Source data
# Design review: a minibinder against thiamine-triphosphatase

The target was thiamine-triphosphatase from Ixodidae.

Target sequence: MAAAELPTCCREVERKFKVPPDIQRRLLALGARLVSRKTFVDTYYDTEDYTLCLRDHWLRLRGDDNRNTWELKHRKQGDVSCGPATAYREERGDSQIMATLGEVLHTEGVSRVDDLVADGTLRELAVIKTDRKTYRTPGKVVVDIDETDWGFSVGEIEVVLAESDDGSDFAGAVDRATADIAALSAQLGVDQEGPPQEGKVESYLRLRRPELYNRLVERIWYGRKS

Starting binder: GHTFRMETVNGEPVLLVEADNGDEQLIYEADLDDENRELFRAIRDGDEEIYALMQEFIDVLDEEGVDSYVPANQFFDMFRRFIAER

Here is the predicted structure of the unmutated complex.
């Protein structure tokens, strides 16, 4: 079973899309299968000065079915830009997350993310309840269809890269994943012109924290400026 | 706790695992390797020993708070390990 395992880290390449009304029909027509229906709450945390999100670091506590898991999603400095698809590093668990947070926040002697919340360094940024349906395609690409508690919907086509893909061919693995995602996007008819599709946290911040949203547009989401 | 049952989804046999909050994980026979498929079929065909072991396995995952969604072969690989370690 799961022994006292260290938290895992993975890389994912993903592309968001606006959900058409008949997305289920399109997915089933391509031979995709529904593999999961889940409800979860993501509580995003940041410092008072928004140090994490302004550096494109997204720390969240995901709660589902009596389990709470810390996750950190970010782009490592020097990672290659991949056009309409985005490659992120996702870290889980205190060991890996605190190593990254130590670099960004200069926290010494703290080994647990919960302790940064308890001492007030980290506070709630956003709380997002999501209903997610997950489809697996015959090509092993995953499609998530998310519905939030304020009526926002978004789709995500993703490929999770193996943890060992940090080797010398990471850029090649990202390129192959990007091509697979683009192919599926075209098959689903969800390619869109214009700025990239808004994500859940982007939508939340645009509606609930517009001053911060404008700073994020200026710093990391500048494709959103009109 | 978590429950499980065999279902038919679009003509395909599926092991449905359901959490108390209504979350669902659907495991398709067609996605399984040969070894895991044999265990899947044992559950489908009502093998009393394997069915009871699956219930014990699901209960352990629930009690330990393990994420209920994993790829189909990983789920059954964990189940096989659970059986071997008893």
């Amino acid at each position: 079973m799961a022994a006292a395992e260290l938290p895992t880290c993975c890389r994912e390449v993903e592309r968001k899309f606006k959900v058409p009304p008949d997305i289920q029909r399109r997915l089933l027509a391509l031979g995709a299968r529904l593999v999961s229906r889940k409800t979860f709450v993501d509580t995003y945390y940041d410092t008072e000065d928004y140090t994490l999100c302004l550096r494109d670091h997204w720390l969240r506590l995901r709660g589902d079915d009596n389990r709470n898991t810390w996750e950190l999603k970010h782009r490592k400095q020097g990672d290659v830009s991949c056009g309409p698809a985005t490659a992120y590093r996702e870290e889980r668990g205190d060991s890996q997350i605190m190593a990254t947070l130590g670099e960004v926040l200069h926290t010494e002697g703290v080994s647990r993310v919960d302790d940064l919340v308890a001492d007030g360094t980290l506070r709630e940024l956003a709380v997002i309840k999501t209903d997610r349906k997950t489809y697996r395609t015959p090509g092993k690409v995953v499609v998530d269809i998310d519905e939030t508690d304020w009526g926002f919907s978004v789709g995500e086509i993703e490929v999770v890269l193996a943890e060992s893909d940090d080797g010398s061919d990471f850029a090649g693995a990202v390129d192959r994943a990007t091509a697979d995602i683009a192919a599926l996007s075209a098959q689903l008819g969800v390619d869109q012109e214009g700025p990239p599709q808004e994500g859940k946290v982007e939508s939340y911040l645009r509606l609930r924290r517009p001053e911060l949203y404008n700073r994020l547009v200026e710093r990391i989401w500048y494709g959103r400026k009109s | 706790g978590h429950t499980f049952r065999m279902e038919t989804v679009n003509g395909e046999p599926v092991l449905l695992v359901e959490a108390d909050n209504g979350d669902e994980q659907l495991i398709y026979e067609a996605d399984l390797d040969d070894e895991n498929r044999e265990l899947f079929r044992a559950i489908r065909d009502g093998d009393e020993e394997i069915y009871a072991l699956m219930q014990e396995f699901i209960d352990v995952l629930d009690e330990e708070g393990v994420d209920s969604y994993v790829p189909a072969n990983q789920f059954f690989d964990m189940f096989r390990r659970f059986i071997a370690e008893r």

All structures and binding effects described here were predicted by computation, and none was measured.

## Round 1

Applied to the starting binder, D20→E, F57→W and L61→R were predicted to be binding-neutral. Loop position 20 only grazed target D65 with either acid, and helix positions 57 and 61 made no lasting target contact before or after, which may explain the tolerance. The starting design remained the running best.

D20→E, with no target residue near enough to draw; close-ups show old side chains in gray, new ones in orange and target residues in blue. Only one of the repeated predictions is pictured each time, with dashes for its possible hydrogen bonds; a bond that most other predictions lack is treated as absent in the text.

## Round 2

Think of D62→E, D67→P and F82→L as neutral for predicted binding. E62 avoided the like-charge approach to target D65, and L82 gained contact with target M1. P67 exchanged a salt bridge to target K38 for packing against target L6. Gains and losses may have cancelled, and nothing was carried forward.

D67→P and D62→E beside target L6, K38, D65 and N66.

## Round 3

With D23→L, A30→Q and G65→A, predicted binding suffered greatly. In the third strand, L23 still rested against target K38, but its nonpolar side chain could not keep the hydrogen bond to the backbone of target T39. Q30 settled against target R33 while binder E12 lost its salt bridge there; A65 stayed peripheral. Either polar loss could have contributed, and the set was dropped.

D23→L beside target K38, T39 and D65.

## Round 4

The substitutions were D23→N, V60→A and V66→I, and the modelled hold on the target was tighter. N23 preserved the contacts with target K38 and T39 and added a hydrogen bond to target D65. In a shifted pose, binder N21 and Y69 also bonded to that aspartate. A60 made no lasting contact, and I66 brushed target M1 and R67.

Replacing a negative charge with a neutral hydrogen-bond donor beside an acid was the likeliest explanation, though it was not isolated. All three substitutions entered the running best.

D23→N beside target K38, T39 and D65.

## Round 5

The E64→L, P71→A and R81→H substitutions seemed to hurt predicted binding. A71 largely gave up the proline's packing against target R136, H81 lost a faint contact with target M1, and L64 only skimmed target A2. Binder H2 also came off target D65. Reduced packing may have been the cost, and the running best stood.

• [WHAT IS BEING ASKED]:
Write out the data above once more, exactly as it stands.

• [ANSWER AREA]:
# Design review: a minibinder against thiamine-triphosphatase

The target was thiamine-triphosphatase from Ixodidae.

Target sequence: MAAAELPTCCREVERKFKVPPDIQRRLLALGARLVSRKTFVDTYYDTEDYTLCLRDHWLRLRGDDNRNTWELKHRKQGDVSCGPATAYREERGDSQIMATLGEVLHTEGVSRVDDLVADGTLRELAVIKTDRKTYRTPGKVVVDIDETDWGFSVGEIEVVLAESDDGSDFAGAVDRATADIAALSAQLGVDQEGPPQEGKVESYLRLRRPELYNRLVERIWYGRKS

Starting binder: GHTFRMETVNGEPVLLVEADNGDEQLIYEADLDDENRELFRAIRDGDEEIYALMQEFIDVLDEEGVDSYVPANQFFDMFRRFIAER

Here is the predicted structure of the unmutated complex.
């Protein structure tokens, strides 16, 4: 079973899309299968000065079915830009997350993310309840269809890269994943012109924290400026 | 706790695992390797020993708070390990 395992880290390449009304029909027509229906709450945390999100670091506590898991999603400095698809590093668990947070926040002697919340360094940024349906395609690409508690919907086509893909061919693995995602996007008819599709946290911040949203547009989401 | 049952989804046999909050994980026979498929079929065909072991396995995952969604072969690989370690 799961022994006292260290938290895992993975890389994912993903592309968001606006959900058409008949997305289920399109997915089933391509031979995709529904593999999961889940409800979860993501509580995003940041410092008072928004140090994490302004550096494109997204720390969240995901709660589902009596389990709470810390996750950190970010782009490592020097990672290659991949056009309409985005490659992120996702870290889980205190060991890996605190190593990254130590670099960004200069926290010494703290080994647990919960302790940064308890001492007030980290506070709630956003709380997002999501209903997610997950489809697996015959090509092993995953499609998530998310519905939030304020009526926002978004789709995500993703490929999770193996943890060992940090080797010398990471850029090649990202390129192959990007091509697979683009192919599926075209098959689903969800390619869109214009700025990239808004994500859940982007939508939340645009509606609930517009001053911060404008700073994020200026710093990391500048494709959103009109 | 978590429950499980065999279902038919679009003509395909599926092991449905359901959490108390209504979350669902659907495991398709067609996605399984040969070894895991044999265990899947044992559950489908009502093998009393394997069915009871699956219930014990699901209960352990629930009690330990393990994420209920994993790829189909990983789920059954964990189940096989659970059986071997008893």
């Amino acid at each position: 079973m799961a022994a006292a395992e260290l938290p895992t880290c993975c890389r994912e390449v993903e592309r968001k899309f606006k959900v058409p009304p008949d997305i289920q029909r399109r997915l089933l027509a391509l031979g995709a299968r529904l593999v999961s229906r889940k409800t979860f709450v993501d509580t995003y945390y940041d410092t008072e000065d928004y140090t994490l999100c302004l550096r494109d670091h997204w720390l969240r506590l995901r709660g589902d079915d009596n389990r709470n898991t810390w996750e950190l999603k970010h782009r490592k400095q020097g990672d290659v830009s991949c056009g309409p698809a985005t490659a992120y590093r996702e870290e889980r668990g205190d060991s890996q997350i605190m190593a990254t947070l130590g670099e960004v926040l200069h926290t010494e002697g703290v080994s647990r993310v919960d302790d940064l919340v308890a001492d007030g360094t980290l506070r709630e940024l956003a709380v997002i309840k999501t209903d997610r349906k997950t489809y697996r395609t015959p090509g092993k690409v995953v499609v998530d269809i998310d519905e939030t508690d304020w009526g926002f919907s978004v789709g995500e086509i993703e490929v999770v890269l193996a943890e060992s893909d940090d080797g010398s061919d990471f850029a090649g693995a990202v390129d192959r994943a990007t091509a697979d995602i683009a192919a599926l996007s075209a098959q689903l008819g969800v390619d869109q012109e214009g700025p990239p599709q808004e994500g859940k946290v982007e939508s939340y911040l645009r509606l609930r924290r517009p001053e911060l949203y404008n700073r994020l547009v200026e710093r990391i989401w500048y494709g959103r400026k009109s | 706790g978590h429950t499980f049952r065999m279902e038919t989804v679009n003509g395909e046999p599926v092991l449905l695992v359901e959490a108390d909050n209504g979350d669902e994980q659907l495991i398709y026979e067609a996605d399984l390797d040969d070894e895991n498929r044999e265990l899947f079929r044992a559950i489908r065909d009502g093998d009393e020993e394997i069915y009871a072991l699956m219930q014990e396995f699901i209960d352990v995952l629930d009690e330990e708070g393990v994420d209920s969604y994993v790829p189909a072969n990983q789920f059954f690989d964990m189940f096989r390990r659970f059986i071997a370690e008893r």

All structures and binding effects described here were predicted by computation, and none was measured.

## Round 1

Applied to the starting binder, D20→E, F57→W and L61→R were predicted to be binding-neutral. Loop position 20 only grazed target D65 with either acid, and helix positions 57 and 61 made no lasting target contact before or after, which may explain the tolerance. The starting design remained the running best.

D20→E, with no target residue near enough to draw; close-ups show old side chains in gray, new ones in orange and target residues in blue. Only one of the repeated predictions is pictured each time, with dashes for its possible hydrogen bonds; a bond that most other predictions lack is treated as absent in the text.

## Round 2

Think of D62→E, D67→P and F82→L as neutral for predicted binding. E62 avoided the like-charge approach to target D65, and L82 gained contact with target M1. P67 exchanged a salt bridge to target K38 for packing against target L6. Gains and losses may have cancelled, and nothing was carried forward.

D67→P and D62→E beside target L6, K38, D65 and N66.

## Round 3

With D23→L, A30→Q and G65→A, predicted binding suffered greatly. In the third strand, L23 still rested against target K38, but its nonpolar side chain could not keep the hydrogen bond to the backbone of target T39. Q30 settled against target R33 while binder E12 lost its salt bridge there; A65 stayed peripheral. Either polar loss could have contributed, and the set was dropped.

D23→L beside target K38, T39 and D65.

## Round 4

The substitutions were D23→N, V60→A and V66→I, and the modelled hold on the target was tighter. N23 preserved the contacts with target K38 and T39 and added a hydrogen bond to target D65. In a shifted pose, binder N21 and Y69 also bonded to that aspartate. A60 made no lasting contact, and I66 brushed target M1 and R67.

Replacing a negative charge with a neutral hydrogen-bond donor beside an acid was the likeliest explanation, though it was not isolated. All three substitutions entered the running best.

D23→N beside target K38, T39 and D65.

## Round 5

The E64→L, P71→A and R81→H substitutions seemed to hurt predicted binding. A71 largely gave up the proline's packing against target R136, H81 lost a faint contact with target M1, and L64 only skimmed target A2. Binder H2 also came off target D65. Reduced packing may have been the cost, and the running best stood.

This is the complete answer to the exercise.